等待水开的时间里,她再次检查母亲的情况。柳氏依旧昏迷不醒,高烧没有丝毫减退的迹象,情况危急。
光有热水还不够,必须有点消炎降温的东西。她的目光再次投向那个藏有“宝藏”的包袱。
薜荔果!冰粉籽本身也是一味中药,有清热利湿、活血解毒的功效,虽然力道温和,但总比什么都没有强!
她立刻取出几颗薜荔果,用石头砸开,取出里面金黄色的籽粒。水一烧开,她小心地挪开陶罐,晾到温度稍降,便将一部分薜荔籽放入水中浸泡揉搓,希望能析出一些有效成分。
同时,她将另一部分薜荔籽用石头捣烂,挤出些许汁液。
她扶起母亲,让她靠在自己怀里,用小陶片一点点地将那略带粘滑的薜荔汁液喂进她干裂的嘴唇里。然后又小心地吹凉了热水,混合着那些浸泡出的滑液,一点点地喂给她。
大部分水都顺着嘴角流了出来,但总归喂进去了一些。
做完这一切,林薇薇几乎虚脱。
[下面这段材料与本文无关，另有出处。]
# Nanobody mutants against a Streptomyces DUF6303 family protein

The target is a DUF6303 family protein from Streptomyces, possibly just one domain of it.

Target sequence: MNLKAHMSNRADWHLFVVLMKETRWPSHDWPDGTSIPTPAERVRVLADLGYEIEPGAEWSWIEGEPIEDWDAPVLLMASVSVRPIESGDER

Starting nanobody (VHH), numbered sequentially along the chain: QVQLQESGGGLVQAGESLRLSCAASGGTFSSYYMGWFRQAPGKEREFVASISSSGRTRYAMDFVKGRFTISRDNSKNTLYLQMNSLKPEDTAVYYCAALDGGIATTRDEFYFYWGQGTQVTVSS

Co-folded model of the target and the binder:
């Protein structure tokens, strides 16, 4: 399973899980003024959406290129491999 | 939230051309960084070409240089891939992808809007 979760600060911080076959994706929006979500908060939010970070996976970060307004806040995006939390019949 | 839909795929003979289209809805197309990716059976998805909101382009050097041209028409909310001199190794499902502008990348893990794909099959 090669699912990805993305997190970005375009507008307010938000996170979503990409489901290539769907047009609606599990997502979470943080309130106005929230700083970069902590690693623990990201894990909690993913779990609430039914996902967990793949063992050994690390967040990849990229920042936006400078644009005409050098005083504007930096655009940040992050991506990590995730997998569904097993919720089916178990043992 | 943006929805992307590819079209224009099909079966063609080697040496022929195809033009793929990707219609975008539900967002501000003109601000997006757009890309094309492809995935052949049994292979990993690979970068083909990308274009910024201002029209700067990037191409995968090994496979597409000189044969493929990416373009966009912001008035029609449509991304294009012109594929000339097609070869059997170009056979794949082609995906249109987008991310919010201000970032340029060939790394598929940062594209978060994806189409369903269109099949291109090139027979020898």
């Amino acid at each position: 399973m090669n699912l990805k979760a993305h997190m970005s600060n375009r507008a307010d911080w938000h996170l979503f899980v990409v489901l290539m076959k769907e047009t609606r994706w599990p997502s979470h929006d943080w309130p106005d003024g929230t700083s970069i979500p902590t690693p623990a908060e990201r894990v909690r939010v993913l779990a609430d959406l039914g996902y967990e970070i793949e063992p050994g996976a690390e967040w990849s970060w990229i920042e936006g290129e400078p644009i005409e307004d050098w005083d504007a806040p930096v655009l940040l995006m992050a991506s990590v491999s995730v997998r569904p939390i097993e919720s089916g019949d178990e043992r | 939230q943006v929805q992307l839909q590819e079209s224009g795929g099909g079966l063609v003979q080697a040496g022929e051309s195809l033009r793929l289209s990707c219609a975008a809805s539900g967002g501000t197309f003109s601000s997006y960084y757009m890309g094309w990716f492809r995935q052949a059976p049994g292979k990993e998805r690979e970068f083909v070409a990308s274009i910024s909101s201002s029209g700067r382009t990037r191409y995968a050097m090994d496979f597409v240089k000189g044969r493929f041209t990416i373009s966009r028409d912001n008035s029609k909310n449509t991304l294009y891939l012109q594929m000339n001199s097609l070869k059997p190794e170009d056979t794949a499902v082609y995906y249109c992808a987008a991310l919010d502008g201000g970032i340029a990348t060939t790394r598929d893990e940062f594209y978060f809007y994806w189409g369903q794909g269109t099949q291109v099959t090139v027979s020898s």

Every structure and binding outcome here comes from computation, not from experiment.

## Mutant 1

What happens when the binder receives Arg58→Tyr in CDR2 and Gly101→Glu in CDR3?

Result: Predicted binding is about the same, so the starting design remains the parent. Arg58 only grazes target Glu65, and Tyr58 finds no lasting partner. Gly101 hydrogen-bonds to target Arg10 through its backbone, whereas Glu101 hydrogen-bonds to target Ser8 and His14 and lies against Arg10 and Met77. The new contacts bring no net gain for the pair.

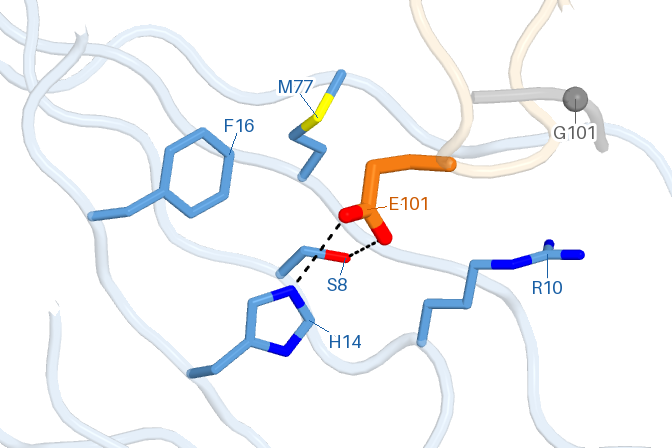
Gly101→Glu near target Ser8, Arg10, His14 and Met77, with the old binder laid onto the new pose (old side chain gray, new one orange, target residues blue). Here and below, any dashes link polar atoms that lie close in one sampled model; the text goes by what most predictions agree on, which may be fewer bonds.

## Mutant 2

她靠在冰冷的土墙上,看着跳跃的火光映照下母亲依旧潮红的脸,和蜷缩在母亲身边、紧紧抓着母亲衣角、已然熬不住睡去的林澈。
破陶罐里的水咕嘟咕嘟地响着,蒸汽氤氲。
棚外,天色彻底黑透,岭南夜晚的湿冷寒气透过无数缝隙钻进来,与火堆的热量对抗着。
远处,传来了几声不知名野兽的嚎叫,悠长而凄厉。
林薇薇抱紧膝盖,将剩下的几颗荔枝慢慢吃完,果核小心地收好。
饥饿和疲惫如同附骨之蛆,但她的大脑却异常清醒。
水暂时有了,火生起来了,母亲喂进去一点药汁,弟弟也睡着了。
最危险的第一个夜晚,她似乎暂时扛过去了。
但明天呢?母亲的病需要更好的药和食物。这个破棚子根本无法抵御风雨和寒冷。她们几乎一无所有。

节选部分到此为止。